After 25 years of operation in Singapore, the SAE Creative Media Institute will close in October next year due to rising costs and declining demand for its courses.
Its director, Mr Alexander Gehrig, said all of its current students will complete their courses by then. Its 14 teaching staff will also see the courses through to completion. He told The Straits Times that it now has 110 full-time students - about half of whom are Singaporeans - in its diploma and degree courses awarded in partnership with Britain's Middlesex University.
The courses are in audio engineering, film production and animation and games design.
Mr Gehrig said that the school, located in Upper Circular Road, had trained more than 3,000 students in Singapore since it started.
It had been facing "increased competition from other institutions and enrolments had been declining for the past few years".
The SAE Institute branch, set up here in 1989, was the first Asian campus in the school's network.

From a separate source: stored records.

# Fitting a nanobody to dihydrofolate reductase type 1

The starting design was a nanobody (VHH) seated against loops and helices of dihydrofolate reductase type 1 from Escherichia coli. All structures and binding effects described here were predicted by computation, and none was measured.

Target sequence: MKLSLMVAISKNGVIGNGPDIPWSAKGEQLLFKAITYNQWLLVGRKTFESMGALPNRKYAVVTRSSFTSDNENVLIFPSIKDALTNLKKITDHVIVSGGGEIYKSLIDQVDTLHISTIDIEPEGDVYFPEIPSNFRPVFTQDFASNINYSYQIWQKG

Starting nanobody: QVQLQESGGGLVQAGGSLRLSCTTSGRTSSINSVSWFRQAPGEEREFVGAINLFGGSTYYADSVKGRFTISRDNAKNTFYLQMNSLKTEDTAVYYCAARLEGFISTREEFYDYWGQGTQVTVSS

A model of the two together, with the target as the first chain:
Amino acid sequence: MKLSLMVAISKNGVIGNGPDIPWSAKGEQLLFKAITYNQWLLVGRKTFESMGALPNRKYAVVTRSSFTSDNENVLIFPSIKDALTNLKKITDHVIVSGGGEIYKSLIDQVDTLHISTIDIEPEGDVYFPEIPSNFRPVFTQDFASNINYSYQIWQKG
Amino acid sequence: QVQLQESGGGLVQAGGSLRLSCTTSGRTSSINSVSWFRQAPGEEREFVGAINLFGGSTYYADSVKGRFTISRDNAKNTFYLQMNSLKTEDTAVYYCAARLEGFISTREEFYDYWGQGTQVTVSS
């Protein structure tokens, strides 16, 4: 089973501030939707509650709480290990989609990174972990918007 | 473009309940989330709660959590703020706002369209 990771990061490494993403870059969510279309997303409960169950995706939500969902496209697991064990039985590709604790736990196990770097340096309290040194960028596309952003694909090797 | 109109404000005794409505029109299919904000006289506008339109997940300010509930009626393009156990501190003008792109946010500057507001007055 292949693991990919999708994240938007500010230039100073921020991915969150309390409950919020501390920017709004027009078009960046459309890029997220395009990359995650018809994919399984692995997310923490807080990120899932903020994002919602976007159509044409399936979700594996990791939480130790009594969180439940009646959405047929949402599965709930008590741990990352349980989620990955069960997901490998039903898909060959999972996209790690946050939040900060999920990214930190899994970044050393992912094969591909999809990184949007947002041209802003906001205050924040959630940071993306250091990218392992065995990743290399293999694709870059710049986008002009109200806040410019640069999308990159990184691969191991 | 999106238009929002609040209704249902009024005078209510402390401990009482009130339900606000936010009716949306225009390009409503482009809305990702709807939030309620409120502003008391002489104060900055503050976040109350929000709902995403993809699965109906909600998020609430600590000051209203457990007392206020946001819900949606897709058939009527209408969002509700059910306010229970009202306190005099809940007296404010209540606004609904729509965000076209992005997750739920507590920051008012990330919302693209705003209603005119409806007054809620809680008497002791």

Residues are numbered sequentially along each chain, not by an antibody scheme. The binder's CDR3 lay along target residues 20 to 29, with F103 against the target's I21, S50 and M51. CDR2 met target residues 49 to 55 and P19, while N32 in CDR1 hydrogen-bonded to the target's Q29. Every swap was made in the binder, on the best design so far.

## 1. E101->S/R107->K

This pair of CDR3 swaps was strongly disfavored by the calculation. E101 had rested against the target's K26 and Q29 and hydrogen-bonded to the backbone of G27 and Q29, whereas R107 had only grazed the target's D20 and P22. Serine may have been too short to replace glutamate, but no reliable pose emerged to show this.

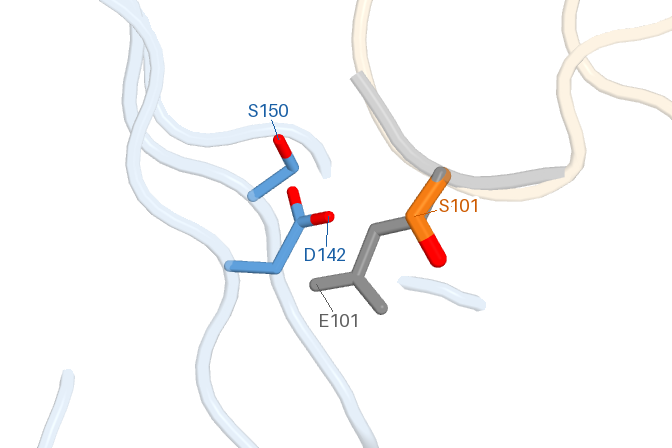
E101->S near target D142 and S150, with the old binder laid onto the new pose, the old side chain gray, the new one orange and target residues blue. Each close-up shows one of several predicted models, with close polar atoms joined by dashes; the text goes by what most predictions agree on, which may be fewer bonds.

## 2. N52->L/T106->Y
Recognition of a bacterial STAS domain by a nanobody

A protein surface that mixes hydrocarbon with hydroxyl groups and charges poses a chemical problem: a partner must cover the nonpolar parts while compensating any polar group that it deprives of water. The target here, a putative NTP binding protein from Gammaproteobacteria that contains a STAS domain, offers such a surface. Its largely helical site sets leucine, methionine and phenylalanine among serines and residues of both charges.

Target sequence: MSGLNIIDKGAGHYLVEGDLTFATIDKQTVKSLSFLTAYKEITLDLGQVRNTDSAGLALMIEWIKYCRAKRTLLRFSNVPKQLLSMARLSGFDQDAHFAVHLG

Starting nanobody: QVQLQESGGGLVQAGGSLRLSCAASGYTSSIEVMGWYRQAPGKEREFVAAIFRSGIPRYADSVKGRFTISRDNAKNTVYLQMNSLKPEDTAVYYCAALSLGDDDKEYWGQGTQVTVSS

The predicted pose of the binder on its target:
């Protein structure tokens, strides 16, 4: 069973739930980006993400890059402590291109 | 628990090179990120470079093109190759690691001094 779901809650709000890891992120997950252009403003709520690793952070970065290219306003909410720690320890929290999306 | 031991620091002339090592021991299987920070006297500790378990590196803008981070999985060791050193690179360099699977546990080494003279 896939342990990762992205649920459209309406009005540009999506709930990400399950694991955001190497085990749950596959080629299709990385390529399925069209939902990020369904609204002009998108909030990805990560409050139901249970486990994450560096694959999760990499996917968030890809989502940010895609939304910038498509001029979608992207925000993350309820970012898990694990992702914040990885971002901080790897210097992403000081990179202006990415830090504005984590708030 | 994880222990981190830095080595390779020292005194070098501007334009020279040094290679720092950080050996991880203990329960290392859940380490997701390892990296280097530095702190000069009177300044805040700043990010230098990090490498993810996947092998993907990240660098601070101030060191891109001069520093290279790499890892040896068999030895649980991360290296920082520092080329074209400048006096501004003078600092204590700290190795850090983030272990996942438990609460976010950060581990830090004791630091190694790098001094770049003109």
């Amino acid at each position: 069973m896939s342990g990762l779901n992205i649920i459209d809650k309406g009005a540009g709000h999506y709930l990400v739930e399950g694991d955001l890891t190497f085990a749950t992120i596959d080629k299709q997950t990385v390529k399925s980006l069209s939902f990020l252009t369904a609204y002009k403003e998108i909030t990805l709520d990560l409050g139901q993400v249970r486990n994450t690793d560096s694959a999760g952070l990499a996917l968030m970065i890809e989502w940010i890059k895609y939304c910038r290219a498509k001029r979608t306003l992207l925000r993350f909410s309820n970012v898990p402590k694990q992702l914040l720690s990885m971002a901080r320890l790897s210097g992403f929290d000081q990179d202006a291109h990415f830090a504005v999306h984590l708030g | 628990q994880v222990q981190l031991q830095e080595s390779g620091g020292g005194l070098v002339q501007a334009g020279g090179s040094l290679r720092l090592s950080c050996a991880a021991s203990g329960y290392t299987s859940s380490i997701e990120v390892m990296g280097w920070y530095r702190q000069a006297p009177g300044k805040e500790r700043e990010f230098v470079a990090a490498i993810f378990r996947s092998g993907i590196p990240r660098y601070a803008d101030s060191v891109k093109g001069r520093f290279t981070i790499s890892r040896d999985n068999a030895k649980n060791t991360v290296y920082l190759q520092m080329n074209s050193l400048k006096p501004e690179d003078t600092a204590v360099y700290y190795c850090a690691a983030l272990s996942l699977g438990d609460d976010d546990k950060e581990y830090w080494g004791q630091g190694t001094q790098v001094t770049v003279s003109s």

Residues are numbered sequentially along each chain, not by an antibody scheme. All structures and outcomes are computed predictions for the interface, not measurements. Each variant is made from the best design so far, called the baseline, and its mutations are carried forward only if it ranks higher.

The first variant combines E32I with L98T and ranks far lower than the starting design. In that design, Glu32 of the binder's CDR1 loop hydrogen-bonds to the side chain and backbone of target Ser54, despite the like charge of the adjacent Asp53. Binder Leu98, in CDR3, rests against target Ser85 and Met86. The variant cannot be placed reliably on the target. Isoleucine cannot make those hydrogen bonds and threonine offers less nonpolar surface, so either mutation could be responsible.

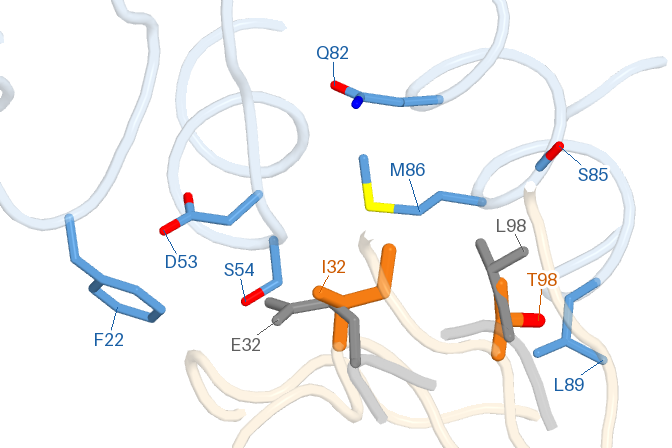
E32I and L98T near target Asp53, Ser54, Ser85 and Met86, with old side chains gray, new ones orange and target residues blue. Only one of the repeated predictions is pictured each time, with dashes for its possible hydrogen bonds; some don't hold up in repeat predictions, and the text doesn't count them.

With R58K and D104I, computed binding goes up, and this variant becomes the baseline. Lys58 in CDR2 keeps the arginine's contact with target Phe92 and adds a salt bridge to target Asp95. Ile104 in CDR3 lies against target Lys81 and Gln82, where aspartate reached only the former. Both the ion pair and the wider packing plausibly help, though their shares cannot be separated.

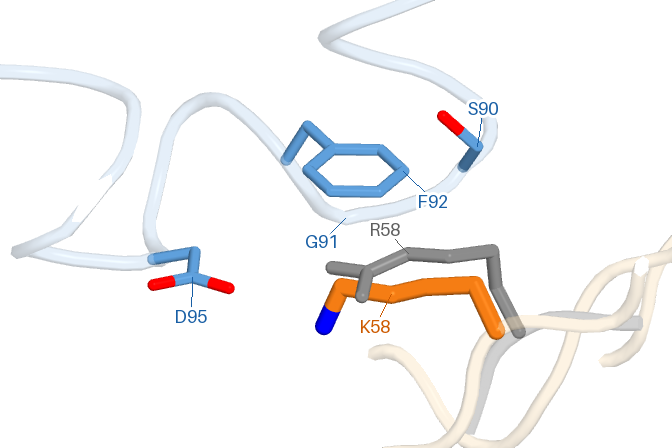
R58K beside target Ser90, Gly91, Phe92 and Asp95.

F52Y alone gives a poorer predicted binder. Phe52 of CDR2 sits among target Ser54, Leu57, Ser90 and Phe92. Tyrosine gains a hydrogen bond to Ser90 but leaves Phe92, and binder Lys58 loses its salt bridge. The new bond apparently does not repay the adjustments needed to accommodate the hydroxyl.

The creative and new media institute first started in 1976 in Sydney, Australia. It now has more than 50 campuses in various countries.
In a statement on Wednesday, Mr Joseph Anthonysz, deputy chief executive of SAE Global, said: "We believe it is in the best
interests of our students to close the campus in the next 12 months rather than compromise on the standard of services, infrastructure and student experiences that we provide.
"We will be exiting the Singapore market on a high note, having established SAE as a pioneer in creative media education in Asia."
He said SAE was leaving Singapore in a "planned and controlled way" and that all its obligations to staff, students, suppliers and other stakeholders will be honoured.
The Council for Private Education (CPE) said in response to queries that it had been informed by the school on its voluntary closure.
A spokesman said that its priority is ensuring there is minimal disruption to existing students' studies. "We note that SAE Institute plans to close only after its existing courses have ended, so that its students are able to complete their courses according to the terms of each student contract," she said. "CPE is closely monitoring the arrangements for these students."
Mr Xavier Low, who graduated from SAE Institute in 2012, said he was very surprised that the school was closing down.
"They're quite established and some of their alumni are doing well here in the industry, so I never thought they'd close down," said the 27-year-old product specialist who works in a local photographic equipment company.